The task: The pictures must be left out, while the rest of the data is copied exactly.

═════ Exercise material ═════

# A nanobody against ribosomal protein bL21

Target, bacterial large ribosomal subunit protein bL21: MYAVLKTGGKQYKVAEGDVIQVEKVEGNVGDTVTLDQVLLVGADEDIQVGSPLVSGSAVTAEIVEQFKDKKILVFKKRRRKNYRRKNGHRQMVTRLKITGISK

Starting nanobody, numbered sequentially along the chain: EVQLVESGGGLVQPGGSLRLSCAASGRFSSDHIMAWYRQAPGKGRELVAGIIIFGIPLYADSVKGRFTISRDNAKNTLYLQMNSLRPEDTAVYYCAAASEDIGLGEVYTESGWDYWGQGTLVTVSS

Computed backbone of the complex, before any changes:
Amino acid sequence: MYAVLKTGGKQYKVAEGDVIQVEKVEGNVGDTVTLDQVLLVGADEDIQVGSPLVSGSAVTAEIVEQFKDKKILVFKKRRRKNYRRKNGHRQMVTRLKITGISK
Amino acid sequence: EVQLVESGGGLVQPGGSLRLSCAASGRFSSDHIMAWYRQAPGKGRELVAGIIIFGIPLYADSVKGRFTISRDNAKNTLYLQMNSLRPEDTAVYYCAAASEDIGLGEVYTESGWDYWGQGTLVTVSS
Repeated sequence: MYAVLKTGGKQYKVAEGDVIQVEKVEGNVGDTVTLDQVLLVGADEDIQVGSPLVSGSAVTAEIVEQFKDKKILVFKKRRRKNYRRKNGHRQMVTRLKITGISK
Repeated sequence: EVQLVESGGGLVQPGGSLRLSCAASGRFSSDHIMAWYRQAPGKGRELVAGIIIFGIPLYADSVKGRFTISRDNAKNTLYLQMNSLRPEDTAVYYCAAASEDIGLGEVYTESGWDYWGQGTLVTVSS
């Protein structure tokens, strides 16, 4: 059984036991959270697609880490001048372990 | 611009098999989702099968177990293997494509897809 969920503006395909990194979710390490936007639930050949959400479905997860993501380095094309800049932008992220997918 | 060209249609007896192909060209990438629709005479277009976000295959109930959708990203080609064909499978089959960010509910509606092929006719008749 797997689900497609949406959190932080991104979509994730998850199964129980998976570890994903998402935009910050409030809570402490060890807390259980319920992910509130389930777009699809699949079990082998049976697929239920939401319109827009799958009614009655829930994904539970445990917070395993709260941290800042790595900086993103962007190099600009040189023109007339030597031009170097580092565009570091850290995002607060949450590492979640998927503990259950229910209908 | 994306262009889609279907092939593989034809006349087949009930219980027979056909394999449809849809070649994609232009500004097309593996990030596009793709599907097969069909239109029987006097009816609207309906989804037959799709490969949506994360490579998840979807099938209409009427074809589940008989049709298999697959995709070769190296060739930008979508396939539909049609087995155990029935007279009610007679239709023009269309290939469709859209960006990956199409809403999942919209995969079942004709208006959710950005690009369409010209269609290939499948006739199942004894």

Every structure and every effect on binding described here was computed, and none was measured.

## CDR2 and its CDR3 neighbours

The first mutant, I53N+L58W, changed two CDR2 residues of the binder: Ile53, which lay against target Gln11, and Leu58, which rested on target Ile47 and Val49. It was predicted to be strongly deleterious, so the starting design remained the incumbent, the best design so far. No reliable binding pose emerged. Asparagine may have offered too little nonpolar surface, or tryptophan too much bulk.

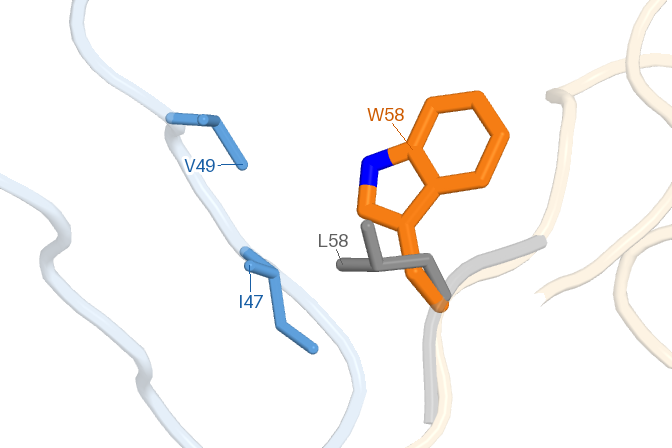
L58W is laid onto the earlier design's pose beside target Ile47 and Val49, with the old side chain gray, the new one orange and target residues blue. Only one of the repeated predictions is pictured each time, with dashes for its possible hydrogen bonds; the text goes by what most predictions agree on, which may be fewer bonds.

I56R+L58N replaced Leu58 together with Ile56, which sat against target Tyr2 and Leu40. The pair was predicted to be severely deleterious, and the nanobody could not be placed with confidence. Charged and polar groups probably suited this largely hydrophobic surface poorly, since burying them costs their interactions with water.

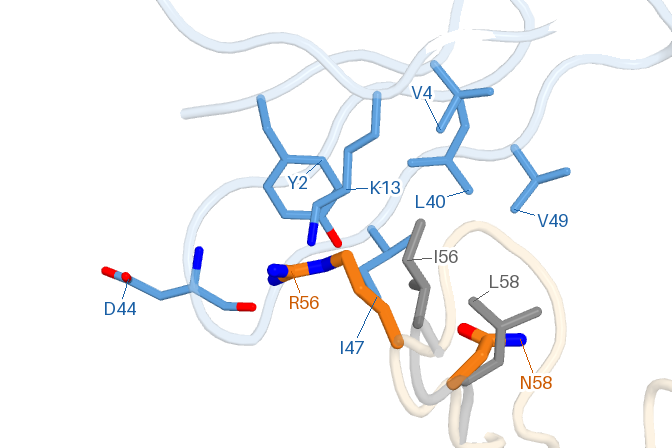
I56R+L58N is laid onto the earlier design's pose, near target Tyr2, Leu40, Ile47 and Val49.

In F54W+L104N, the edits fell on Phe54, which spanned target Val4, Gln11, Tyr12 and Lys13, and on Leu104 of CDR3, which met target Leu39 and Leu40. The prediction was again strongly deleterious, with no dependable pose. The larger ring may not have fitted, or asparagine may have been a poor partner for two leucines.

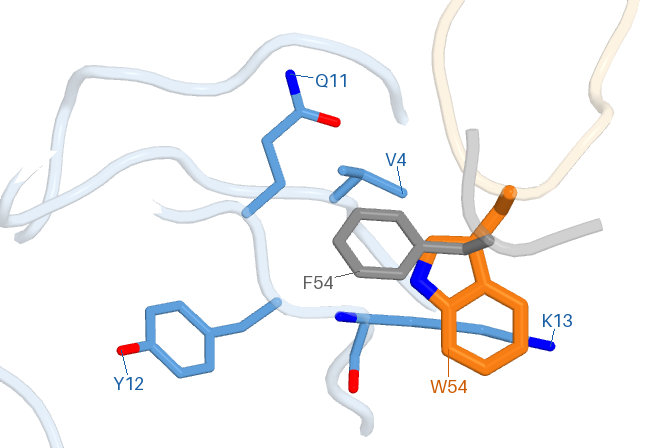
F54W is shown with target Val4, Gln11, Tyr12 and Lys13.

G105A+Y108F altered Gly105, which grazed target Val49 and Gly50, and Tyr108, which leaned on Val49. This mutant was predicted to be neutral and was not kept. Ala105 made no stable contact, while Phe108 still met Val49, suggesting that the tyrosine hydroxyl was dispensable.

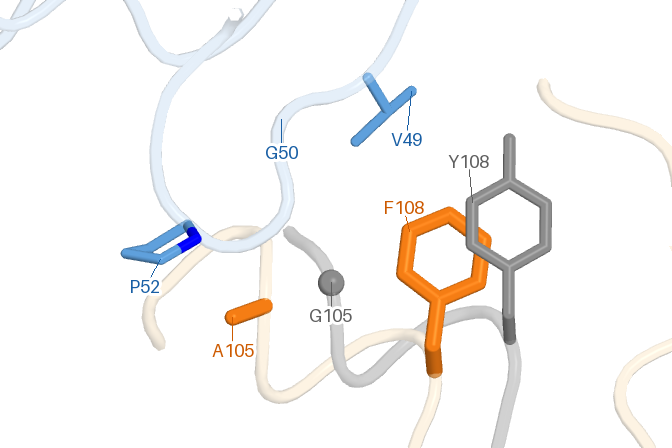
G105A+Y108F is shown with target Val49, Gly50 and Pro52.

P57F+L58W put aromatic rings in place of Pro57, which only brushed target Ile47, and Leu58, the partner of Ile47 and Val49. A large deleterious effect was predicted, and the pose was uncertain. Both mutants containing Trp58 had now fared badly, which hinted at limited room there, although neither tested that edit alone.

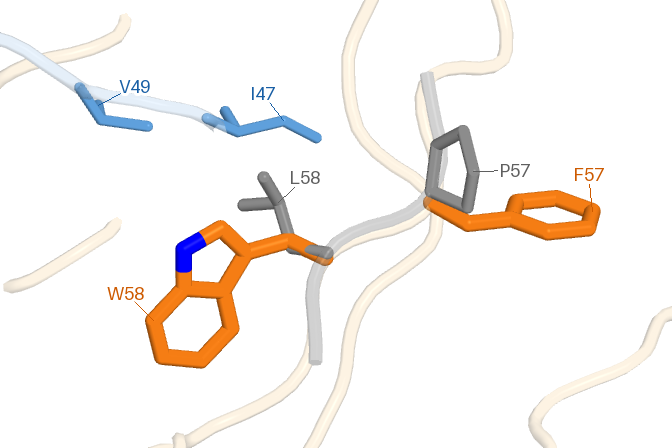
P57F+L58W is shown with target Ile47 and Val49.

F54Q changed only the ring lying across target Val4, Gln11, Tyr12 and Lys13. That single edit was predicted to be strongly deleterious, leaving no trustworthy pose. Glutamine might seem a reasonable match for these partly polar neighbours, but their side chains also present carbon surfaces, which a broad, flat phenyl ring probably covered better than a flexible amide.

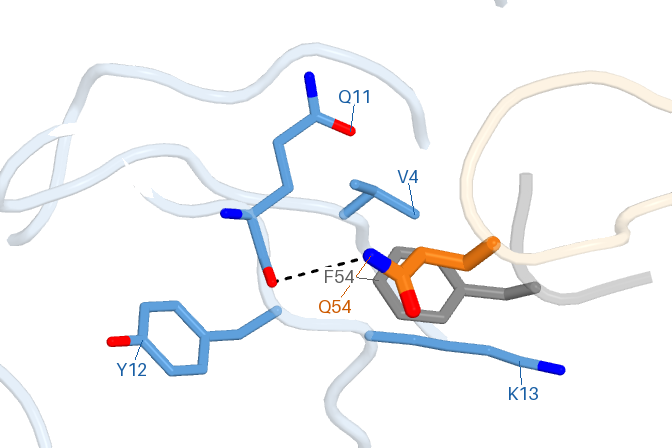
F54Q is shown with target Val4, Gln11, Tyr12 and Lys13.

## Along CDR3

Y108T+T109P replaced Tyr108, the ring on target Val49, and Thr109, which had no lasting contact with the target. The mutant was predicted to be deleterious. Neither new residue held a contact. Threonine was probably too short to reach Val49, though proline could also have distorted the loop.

═════

Result:
# A nanobody against ribosomal protein bL21

Target, bacterial large ribosomal subunit protein bL21: MYAVLKTGGKQYKVAEGDVIQVEKVEGNVGDTVTLDQVLLVGADEDIQVGSPLVSGSAVTAEIVEQFKDKKILVFKKRRRKNYRRKNGHRQMVTRLKITGISK

Starting nanobody, numbered sequentially along the chain: EVQLVESGGGLVQPGGSLRLSCAASGRFSSDHIMAWYRQAPGKGRELVAGIIIFGIPLYADSVKGRFTISRDNAKNTLYLQMNSLRPEDTAVYYCAAASEDIGLGEVYTESGWDYWGQGTLVTVSS

Computed backbone of the complex, before any changes:
Amino acid sequence: MYAVLKTGGKQYKVAEGDVIQVEKVEGNVGDTVTLDQVLLVGADEDIQVGSPLVSGSAVTAEIVEQFKDKKILVFKKRRRKNYRRKNGHRQMVTRLKITGISK
Amino acid sequence: EVQLVESGGGLVQPGGSLRLSCAASGRFSSDHIMAWYRQAPGKGRELVAGIIIFGIPLYADSVKGRFTISRDNAKNTLYLQMNSLRPEDTAVYYCAAASEDIGLGEVYTESGWDYWGQGTLVTVSS
Repeated sequence: MYAVLKTGGKQYKVAEGDVIQVEKVEGNVGDTVTLDQVLLVGADEDIQVGSPLVSGSAVTAEIVEQFKDKKILVFKKRRRKNYRRKNGHRQMVTRLKITGISK
Repeated sequence: EVQLVESGGGLVQPGGSLRLSCAASGRFSSDHIMAWYRQAPGKGRELVAGIIIFGIPLYADSVKGRFTISRDNAKNTLYLQMNSLRPEDTAVYYCAAASEDIGLGEVYTESGWDYWGQGTLVTVSS
């Protein structure tokens, strides 16, 4: 059984036991959270697609880490001048372990 | 611009098999989702099968177990293997494509897809 969920503006395909990194979710390490936007639930050949959400479905997860993501380095094309800049932008992220997918 | 060209249609007896192909060209990438629709005479277009976000295959109930959708990203080609064909499978089959960010509910509606092929006719008749 797997689900497609949406959190932080991104979509994730998850199964129980998976570890994903998402935009910050409030809570402490060890807390259980319920992910509130389930777009699809699949079990082998049976697929239920939401319109827009799958009614009655829930994904539970445990917070395993709260941290800042790595900086993103962007190099600009040189023109007339030597031009170097580092565009570091850290995002607060949450590492979640998927503990259950229910209908 | 994306262009889609279907092939593989034809006349087949009930219980027979056909394999449809849809070649994609232009500004097309593996990030596009793709599907097969069909239109029987006097009816609207309906989804037959799709490969949506994360490579998840979807099938209409009427074809589940008989049709298999697959995709070769190296060739930008979508396939539909049609087995155990029935007279009610007679239709023009269309290939469709859209960006990956199409809403999942919209995969079942004709208006959710950005690009369409010209269609290939499948006739199942004894």

Every structure and every effect on binding described here was computed, and none was measured.

## CDR2 and its CDR3 neighbours

The first mutant, I53N+L58W, changed two CDR2 residues of the binder: Ile53, which lay against target Gln11, and Leu58, which rested on target Ile47 and Val49. It was predicted to be strongly deleterious, so the starting design remained the incumbent, the best design so far. No reliable binding pose emerged. Asparagine may have offered too little nonpolar surface, or tryptophan too much bulk.

L58W is laid onto the earlier design's pose beside target Ile47 and Val49, with the old side chain gray, the new one orange and target residues blue. Only one of the repeated predictions is pictured each time, with dashes for its possible hydrogen bonds; the text goes by what most predictions agree on, which may be fewer bonds.

I56R+L58N replaced Leu58 together with Ile56, which sat against target Tyr2 and Leu40. The pair was predicted to be severely deleterious, and the nanobody could not be placed with confidence. Charged and polar groups probably suited this largely hydrophobic surface poorly, since burying them costs their interactions with water.

I56R+L58N is laid onto the earlier design's pose, near target Tyr2, Leu40, Ile47 and Val49.

In F54W+L104N, the edits fell on Phe54, which spanned target Val4, Gln11, Tyr12 and Lys13, and on Leu104 of CDR3, which met target Leu39 and Leu40. The prediction was again strongly deleterious, with no dependable pose. The larger ring may not have fitted, or asparagine may have been a poor partner for two leucines.

F54W is shown with target Val4, Gln11, Tyr12 and Lys13.

G105A+Y108F altered Gly105, which grazed target Val49 and Gly50, and Tyr108, which leaned on Val49. This mutant was predicted to be neutral and was not kept. Ala105 made no stable contact, while Phe108 still met Val49, suggesting that the tyrosine hydroxyl was dispensable.

G105A+Y108F is shown with target Val49, Gly50 and Pro52.

P57F+L58W put aromatic rings in place of Pro57, which only brushed target Ile47, and Leu58, the partner of Ile47 and Val49. A large deleterious effect was predicted, and the pose was uncertain. Both mutants containing Trp58 had now fared badly, which hinted at limited room there, although neither tested that edit alone.

P57F+L58W is shown with target Ile47 and Val49.

F54Q changed only the ring lying across target Val4, Gln11, Tyr12 and Lys13. That single edit was predicted to be strongly deleterious, leaving no trustworthy pose. Glutamine might seem a reasonable match for these partly polar neighbours, but their side chains also present carbon surfaces, which a broad, flat phenyl ring probably covered better than a flexible amide.

F54Q is shown with target Val4, Gln11, Tyr12 and Lys13.

## Along CDR3

Y108T+T109P replaced Tyr108, the ring on target Val49, and Thr109, which had no lasting contact with the target. The mutant was predicted to be deleterious. Neither new residue held a contact. Threonine was probably too short to reach Val49, though proline could also have distorted the loop.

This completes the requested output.